Try it: Using the listing below, copy every line that mentions "SYYEKRRRLRQRMIRAARRLVRDVREIIKEGGSEDDVENALQDFMDAIKEILKDTDDRELIAEIRKLAEETVYEAADEYEKARSQ".

Data to process:
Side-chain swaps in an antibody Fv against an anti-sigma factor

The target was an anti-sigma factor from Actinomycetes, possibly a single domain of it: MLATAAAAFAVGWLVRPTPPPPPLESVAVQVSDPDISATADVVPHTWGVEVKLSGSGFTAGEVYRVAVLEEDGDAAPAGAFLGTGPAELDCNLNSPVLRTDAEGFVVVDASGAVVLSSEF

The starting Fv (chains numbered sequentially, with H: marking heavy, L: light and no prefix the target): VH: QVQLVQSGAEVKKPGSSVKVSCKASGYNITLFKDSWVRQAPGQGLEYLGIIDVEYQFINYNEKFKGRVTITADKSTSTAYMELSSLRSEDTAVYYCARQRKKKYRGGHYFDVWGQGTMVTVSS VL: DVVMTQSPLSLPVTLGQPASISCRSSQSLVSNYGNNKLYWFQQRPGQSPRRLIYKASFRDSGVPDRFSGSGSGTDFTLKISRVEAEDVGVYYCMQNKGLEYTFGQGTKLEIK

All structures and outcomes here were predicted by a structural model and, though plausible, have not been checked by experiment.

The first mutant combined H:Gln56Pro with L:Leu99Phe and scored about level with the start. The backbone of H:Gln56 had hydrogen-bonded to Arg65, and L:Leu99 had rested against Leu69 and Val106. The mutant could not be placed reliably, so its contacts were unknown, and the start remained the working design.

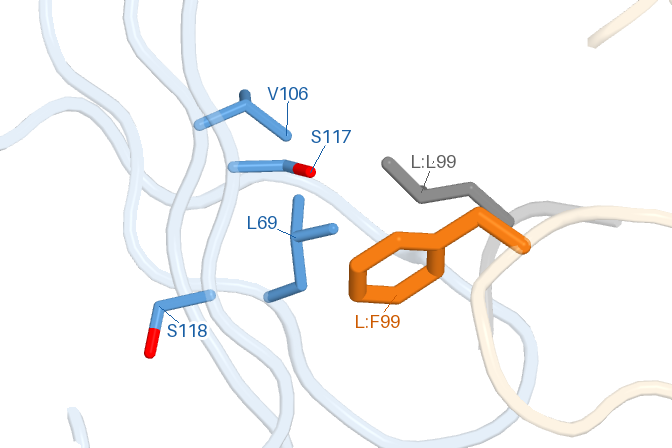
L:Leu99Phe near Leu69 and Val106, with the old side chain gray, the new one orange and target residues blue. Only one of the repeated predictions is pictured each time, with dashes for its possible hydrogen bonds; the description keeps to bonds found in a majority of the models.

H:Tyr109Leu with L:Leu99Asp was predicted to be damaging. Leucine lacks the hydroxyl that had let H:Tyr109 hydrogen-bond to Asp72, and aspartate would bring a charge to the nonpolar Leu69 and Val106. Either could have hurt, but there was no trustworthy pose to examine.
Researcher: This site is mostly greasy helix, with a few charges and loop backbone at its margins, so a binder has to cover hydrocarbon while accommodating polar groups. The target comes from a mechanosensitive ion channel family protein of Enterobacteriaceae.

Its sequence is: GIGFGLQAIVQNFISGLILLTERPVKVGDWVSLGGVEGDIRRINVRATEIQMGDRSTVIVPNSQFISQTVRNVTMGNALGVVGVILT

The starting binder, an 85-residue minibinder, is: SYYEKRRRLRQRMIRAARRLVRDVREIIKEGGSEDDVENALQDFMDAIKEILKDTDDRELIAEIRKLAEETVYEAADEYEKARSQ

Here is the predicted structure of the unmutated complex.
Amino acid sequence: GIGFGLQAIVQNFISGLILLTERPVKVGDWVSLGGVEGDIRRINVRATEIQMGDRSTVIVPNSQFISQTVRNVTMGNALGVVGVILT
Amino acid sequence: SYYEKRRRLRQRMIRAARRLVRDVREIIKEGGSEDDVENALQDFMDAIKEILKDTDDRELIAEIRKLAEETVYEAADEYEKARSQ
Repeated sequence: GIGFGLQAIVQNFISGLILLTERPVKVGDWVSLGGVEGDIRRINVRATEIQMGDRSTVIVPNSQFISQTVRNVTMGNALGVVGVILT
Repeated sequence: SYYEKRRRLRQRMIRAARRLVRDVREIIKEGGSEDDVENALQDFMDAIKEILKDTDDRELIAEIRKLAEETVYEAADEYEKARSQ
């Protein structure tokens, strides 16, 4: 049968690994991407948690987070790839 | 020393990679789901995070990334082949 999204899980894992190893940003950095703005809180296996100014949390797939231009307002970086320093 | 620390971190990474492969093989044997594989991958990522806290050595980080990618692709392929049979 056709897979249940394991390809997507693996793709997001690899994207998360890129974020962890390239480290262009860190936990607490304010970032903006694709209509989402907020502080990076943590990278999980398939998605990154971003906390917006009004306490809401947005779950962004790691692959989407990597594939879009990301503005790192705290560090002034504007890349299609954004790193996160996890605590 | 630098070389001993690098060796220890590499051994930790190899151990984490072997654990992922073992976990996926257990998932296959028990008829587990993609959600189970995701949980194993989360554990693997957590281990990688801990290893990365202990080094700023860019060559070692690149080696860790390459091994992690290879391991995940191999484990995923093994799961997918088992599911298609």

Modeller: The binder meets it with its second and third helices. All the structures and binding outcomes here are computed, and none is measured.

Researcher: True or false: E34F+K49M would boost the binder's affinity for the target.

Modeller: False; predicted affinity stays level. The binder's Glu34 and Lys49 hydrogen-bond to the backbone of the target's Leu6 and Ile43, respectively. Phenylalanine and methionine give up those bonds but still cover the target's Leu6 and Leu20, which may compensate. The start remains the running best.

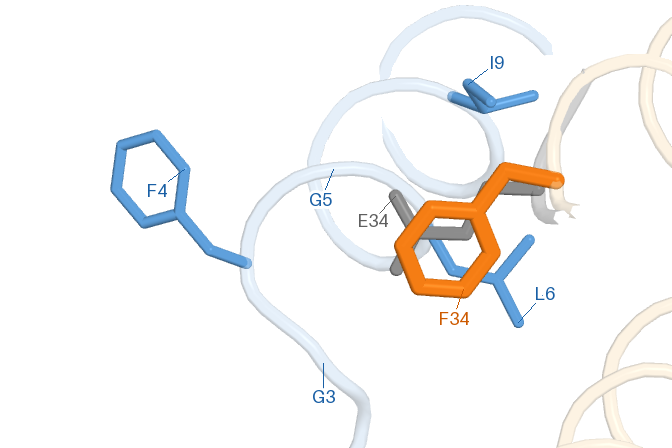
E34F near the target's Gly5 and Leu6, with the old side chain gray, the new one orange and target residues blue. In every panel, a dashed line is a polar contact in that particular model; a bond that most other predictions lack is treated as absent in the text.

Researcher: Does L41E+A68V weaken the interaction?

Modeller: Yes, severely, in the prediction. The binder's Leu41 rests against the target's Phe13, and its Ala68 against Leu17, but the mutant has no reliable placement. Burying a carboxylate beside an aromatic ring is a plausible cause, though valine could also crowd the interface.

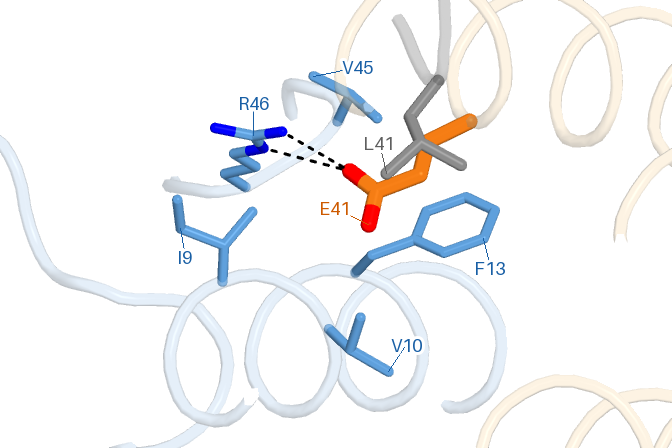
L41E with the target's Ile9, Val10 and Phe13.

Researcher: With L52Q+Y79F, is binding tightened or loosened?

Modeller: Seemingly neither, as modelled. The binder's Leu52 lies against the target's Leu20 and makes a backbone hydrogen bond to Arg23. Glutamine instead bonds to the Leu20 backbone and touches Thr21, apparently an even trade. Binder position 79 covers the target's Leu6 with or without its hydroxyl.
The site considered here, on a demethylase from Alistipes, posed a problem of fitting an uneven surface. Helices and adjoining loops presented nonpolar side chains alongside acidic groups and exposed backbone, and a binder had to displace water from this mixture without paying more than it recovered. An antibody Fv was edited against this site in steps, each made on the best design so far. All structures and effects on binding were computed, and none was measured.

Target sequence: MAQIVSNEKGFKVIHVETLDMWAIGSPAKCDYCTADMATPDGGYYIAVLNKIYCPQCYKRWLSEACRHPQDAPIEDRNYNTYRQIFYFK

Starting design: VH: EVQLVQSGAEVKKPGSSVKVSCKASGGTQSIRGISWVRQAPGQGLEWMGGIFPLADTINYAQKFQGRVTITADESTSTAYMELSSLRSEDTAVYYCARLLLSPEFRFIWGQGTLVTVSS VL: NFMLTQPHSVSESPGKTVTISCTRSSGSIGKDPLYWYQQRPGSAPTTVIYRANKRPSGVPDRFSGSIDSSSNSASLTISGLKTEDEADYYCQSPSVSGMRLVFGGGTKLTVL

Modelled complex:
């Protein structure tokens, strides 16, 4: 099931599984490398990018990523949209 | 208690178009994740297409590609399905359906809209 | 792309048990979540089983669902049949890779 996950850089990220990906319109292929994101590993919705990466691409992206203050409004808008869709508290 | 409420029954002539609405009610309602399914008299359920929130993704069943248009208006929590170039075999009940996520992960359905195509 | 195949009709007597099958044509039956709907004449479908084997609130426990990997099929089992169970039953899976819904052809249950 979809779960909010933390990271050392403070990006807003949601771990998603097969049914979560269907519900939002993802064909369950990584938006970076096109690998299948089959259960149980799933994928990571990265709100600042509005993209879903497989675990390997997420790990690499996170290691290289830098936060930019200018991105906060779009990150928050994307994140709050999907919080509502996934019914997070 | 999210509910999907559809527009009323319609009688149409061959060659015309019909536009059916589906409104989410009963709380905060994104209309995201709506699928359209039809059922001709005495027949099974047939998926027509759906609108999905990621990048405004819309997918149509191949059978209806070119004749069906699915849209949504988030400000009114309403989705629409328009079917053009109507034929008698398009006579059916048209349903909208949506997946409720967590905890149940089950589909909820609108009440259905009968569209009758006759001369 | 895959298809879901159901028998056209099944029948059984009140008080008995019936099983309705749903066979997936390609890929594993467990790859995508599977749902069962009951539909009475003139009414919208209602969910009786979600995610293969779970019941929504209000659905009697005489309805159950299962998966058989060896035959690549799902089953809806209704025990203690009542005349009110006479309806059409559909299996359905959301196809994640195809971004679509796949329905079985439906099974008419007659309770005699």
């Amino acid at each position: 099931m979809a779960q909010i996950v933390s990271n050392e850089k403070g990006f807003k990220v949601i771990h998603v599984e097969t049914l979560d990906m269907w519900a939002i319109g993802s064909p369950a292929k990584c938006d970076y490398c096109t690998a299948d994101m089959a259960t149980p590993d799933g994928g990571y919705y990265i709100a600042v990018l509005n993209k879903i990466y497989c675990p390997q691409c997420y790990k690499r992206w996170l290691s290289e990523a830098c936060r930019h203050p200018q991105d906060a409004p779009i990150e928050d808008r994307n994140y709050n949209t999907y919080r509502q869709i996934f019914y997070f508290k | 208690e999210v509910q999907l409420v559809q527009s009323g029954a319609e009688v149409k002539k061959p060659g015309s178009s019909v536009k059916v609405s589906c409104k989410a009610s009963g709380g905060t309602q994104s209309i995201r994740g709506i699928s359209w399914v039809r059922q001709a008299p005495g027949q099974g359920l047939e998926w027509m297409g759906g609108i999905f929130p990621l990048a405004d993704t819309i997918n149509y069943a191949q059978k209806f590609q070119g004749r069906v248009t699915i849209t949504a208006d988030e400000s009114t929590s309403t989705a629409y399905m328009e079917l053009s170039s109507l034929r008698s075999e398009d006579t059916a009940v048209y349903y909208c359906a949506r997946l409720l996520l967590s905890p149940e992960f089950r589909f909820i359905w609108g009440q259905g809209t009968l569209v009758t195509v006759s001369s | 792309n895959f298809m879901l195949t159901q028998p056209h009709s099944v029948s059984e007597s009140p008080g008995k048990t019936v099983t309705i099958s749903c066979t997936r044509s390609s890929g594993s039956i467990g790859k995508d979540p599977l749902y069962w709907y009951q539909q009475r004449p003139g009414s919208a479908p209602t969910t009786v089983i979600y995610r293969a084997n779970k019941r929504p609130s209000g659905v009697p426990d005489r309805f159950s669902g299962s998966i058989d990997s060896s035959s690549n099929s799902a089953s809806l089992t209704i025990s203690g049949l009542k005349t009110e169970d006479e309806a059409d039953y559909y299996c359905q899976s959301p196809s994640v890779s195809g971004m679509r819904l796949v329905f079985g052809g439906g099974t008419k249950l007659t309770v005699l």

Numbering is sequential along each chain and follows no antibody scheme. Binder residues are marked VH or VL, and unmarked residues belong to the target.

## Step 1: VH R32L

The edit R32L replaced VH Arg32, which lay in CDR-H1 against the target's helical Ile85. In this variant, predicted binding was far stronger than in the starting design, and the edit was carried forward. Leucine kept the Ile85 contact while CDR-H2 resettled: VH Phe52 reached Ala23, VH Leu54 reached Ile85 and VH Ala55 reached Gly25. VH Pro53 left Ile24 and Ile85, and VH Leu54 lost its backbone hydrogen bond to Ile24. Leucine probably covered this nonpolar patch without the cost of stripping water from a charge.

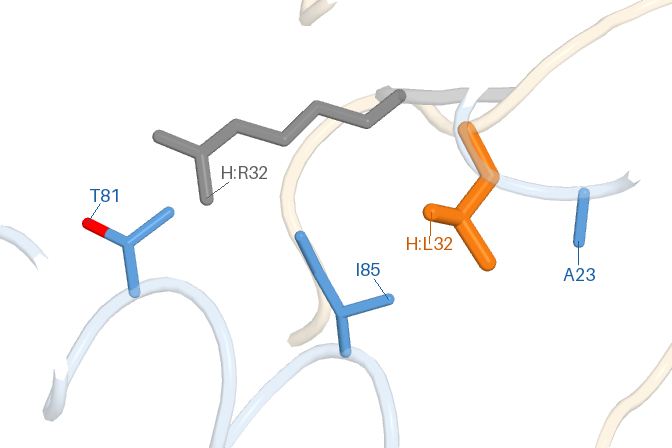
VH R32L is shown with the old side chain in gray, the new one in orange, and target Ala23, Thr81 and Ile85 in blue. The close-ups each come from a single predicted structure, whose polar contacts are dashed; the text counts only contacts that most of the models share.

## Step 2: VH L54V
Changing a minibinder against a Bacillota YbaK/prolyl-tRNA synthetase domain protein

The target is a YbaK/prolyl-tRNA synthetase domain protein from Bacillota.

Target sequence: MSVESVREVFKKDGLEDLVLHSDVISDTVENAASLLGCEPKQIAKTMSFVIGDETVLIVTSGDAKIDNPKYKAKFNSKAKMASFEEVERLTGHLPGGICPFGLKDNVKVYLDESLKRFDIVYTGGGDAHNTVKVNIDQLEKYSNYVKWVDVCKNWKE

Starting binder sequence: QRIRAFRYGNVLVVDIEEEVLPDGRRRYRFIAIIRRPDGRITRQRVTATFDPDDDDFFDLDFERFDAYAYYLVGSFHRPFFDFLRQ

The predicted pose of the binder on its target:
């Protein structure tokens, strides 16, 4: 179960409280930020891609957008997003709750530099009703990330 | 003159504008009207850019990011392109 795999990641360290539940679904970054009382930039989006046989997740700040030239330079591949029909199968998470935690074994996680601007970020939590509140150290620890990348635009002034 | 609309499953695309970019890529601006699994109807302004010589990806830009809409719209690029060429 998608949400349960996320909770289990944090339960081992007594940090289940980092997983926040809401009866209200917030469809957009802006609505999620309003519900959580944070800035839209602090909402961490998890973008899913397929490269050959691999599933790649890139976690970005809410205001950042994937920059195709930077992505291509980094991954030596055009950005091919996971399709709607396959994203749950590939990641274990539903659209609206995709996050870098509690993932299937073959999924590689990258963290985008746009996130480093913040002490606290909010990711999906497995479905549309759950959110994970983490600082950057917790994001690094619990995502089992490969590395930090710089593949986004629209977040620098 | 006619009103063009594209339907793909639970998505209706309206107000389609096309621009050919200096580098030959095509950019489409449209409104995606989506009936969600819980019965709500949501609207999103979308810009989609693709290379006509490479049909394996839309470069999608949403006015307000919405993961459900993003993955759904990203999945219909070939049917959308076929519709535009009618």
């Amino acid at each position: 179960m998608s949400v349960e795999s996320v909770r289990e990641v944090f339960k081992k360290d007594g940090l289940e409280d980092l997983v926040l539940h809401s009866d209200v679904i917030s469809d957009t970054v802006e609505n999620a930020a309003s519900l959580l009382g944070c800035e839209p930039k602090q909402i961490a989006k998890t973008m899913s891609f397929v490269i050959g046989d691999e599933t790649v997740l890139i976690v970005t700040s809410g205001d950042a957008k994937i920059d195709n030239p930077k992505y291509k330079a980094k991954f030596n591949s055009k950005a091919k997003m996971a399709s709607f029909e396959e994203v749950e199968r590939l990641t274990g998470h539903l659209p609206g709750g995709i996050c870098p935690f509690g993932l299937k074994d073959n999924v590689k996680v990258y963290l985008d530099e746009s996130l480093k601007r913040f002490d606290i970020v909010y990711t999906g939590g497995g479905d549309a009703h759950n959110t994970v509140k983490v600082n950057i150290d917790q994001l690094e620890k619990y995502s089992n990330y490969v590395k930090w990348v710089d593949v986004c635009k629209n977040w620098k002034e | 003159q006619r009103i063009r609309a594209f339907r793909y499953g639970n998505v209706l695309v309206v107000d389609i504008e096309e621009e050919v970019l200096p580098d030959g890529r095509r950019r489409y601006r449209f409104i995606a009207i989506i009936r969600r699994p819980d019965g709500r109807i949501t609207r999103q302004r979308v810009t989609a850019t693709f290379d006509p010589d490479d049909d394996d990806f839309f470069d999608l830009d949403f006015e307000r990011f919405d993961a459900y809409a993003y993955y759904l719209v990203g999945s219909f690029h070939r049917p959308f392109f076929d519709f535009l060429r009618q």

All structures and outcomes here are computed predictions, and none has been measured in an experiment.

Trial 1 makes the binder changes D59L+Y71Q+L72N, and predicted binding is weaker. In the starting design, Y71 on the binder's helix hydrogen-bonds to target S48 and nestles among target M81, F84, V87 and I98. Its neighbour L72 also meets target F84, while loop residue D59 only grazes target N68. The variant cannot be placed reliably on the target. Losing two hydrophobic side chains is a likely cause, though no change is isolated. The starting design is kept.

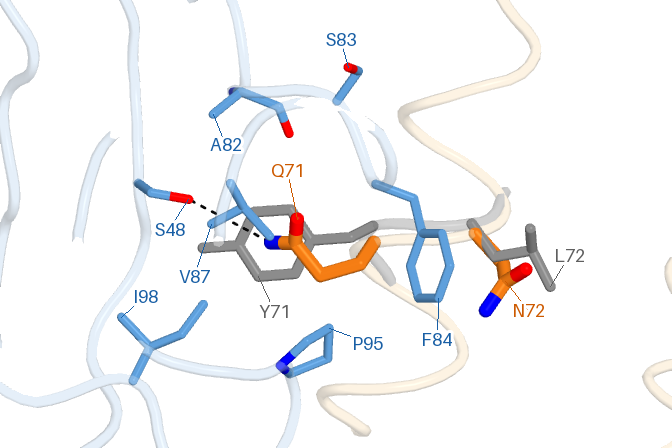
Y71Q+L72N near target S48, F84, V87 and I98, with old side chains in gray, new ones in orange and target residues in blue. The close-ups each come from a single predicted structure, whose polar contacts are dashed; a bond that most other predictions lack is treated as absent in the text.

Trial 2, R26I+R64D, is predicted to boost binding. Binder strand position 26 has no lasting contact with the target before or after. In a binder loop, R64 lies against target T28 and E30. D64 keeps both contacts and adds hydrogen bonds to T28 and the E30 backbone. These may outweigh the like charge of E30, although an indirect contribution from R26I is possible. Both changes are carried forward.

Solution to this task:
The starting binder, an 85-residue minibinder, is: SYYEKRRRLRQRMIRAARRLVRDVREIIKEGGSEDDVENALQDFMDAIKEILKDTDDRELIAEIRKLAEETVYEAADEYEKARSQ
Amino acid sequence: SYYEKRRRLRQRMIRAARRLVRDVREIIKEGGSEDDVENALQDFMDAIKEILKDTDDRELIAEIRKLAEETVYEAADEYEKARSQ
Repeated sequence: SYYEKRRRLRQRMIRAARRLVRDVREIIKEGGSEDDVENALQDFMDAIKEILKDTDDRELIAEIRKLAEETVYEAADEYEKARSQ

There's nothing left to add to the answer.